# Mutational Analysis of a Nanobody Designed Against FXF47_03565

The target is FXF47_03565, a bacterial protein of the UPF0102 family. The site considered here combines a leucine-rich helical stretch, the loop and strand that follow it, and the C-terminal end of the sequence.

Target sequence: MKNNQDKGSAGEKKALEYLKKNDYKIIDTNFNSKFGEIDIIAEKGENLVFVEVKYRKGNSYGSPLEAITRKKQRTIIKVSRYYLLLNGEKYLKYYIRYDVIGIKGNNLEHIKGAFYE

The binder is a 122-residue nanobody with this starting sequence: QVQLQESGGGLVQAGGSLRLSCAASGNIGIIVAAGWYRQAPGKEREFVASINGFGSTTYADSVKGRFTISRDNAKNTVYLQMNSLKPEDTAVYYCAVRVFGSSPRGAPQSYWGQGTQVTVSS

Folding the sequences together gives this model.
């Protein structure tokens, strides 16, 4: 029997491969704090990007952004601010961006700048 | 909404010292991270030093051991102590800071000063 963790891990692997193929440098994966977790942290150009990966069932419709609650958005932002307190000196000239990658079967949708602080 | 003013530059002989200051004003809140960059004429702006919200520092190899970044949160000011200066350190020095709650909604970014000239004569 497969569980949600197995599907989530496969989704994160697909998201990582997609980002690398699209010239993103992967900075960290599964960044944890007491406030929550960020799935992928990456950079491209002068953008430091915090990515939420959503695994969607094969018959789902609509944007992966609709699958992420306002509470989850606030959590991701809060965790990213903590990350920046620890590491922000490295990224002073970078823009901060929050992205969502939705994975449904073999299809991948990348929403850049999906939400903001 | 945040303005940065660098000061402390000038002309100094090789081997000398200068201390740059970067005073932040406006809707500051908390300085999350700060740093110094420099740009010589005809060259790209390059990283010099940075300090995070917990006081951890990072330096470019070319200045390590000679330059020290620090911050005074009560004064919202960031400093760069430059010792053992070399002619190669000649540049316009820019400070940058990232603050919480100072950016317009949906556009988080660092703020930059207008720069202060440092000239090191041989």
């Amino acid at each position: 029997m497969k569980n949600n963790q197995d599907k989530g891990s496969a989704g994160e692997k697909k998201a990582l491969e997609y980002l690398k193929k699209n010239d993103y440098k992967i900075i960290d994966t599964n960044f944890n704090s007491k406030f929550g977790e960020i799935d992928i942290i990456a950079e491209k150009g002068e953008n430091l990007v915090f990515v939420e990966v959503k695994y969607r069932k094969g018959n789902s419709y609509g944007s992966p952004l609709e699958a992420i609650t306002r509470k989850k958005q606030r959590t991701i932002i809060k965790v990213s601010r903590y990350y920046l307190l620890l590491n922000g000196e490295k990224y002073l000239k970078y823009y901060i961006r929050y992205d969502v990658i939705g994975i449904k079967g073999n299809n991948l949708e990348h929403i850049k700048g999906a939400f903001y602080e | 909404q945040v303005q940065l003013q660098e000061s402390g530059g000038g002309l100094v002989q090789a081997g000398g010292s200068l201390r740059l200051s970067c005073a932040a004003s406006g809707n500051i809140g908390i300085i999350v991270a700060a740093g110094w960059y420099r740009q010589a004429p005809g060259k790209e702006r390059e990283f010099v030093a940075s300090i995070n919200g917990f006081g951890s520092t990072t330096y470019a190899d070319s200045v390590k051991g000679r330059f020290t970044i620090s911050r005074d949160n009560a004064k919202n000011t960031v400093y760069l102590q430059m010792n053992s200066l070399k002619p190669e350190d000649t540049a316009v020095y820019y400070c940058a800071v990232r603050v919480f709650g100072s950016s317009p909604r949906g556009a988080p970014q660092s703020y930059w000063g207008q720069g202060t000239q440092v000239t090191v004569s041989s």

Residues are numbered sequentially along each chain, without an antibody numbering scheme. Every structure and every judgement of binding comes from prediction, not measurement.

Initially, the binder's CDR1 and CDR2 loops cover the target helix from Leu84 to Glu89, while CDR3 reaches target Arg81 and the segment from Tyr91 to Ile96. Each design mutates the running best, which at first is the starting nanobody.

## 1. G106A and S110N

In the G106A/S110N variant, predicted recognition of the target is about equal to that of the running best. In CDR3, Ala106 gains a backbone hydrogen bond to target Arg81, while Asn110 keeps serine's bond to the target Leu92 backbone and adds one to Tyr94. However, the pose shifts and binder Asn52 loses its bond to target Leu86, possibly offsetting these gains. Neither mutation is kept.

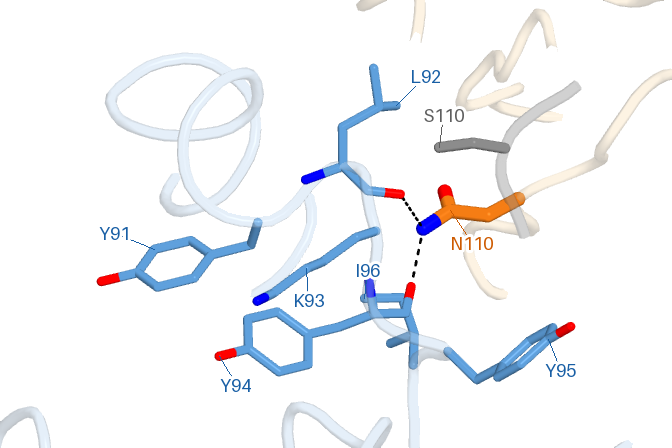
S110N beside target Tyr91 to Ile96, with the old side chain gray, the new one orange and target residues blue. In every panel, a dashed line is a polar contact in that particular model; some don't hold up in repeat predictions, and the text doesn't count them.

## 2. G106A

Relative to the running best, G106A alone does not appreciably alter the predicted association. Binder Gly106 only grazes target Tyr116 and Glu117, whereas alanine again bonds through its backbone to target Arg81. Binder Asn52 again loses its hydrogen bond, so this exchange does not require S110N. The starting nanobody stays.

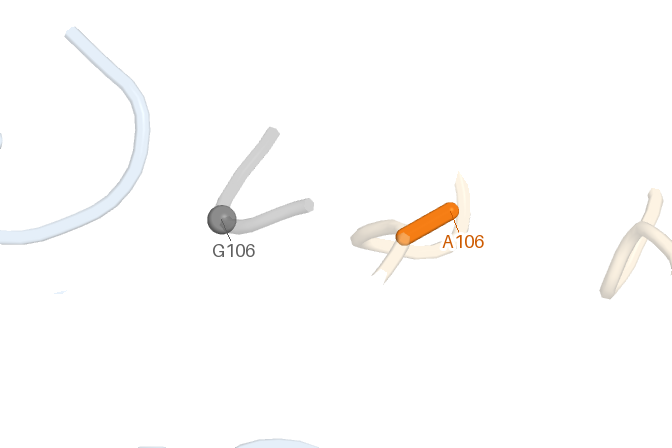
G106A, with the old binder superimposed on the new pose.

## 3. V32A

• [Work to complete]:
From the opening line of the data above, please print each line as written up to and including the line that contains "structure tokens, strides", and nothing more.

• [Result of this task]:
# Mutational Analysis of a Nanobody Designed Against FXF47_03565

The target is FXF47_03565, a bacterial protein of the UPF0102 family. The site considered here combines a leucine-rich helical stretch, the loop and strand that follow it, and the C-terminal end of the sequence.

Target sequence: MKNNQDKGSAGEKKALEYLKKNDYKIIDTNFNSKFGEIDIIAEKGENLVFVEVKYRKGNSYGSPLEAITRKKQRTIIKVSRYYLLLNGEKYLKYYIRYDVIGIKGNNLEHIKGAFYE

The binder is a 122-residue nanobody with this starting sequence: QVQLQESGGGLVQAGGSLRLSCAASGNIGIIVAAGWYRQAPGKEREFVASINGFGSTTYADSVKGRFTISRDNAKNTVYLQMNSLKPEDTAVYYCAVRVFGSSPRGAPQSYWGQGTQVTVSS

Folding the sequences together gives this model.
């Protein structure tokens, strides 16, 4: 029997491969704090990007952004601010961006700048 | 909404010292991270030093051991102590800071000063 963790891990692997193929440098994966977790942290150009990966069932419709609650958005932002307190000196000239990658079967949708602080 | 003013530059002989200051004003809140960059004429702006919200520092190899970044949160000011200066350190020095709650909604970014000239004569 497969569980949600197995599907989530496969989704994160697909998201990582997609980002690398699209010239993103992967900075960290599964960044944890007491406030929550960020799935992928990456950079491209002068953008430091915090990515939420959503695994969607094969018959789902609509944007992966609709699958992420306002509470989850606030959590991701809060965790990213903590990350920046620890590491922000490295990224002073970078823009901060929050992205969502939705994975449904073999299809991948990348929403850049999906939400903001 | 945040303005940065660098000061402390000038002309100094090789081997000398200068201390740059970067005073932040406006809707500051908390300085999350700060740093110094420099740009010589005809060259790209390059990283010099940075300090995070917990006081951890990072330096470019070319200045390590000679330059020290620090911050005074009560004064919202960031400093760069430059010792053992070399002619190669000649540049316009820019400070940058990232603050919480100072950016317009949906556009988080660092703020930059207008720069202060440092000239090191041989």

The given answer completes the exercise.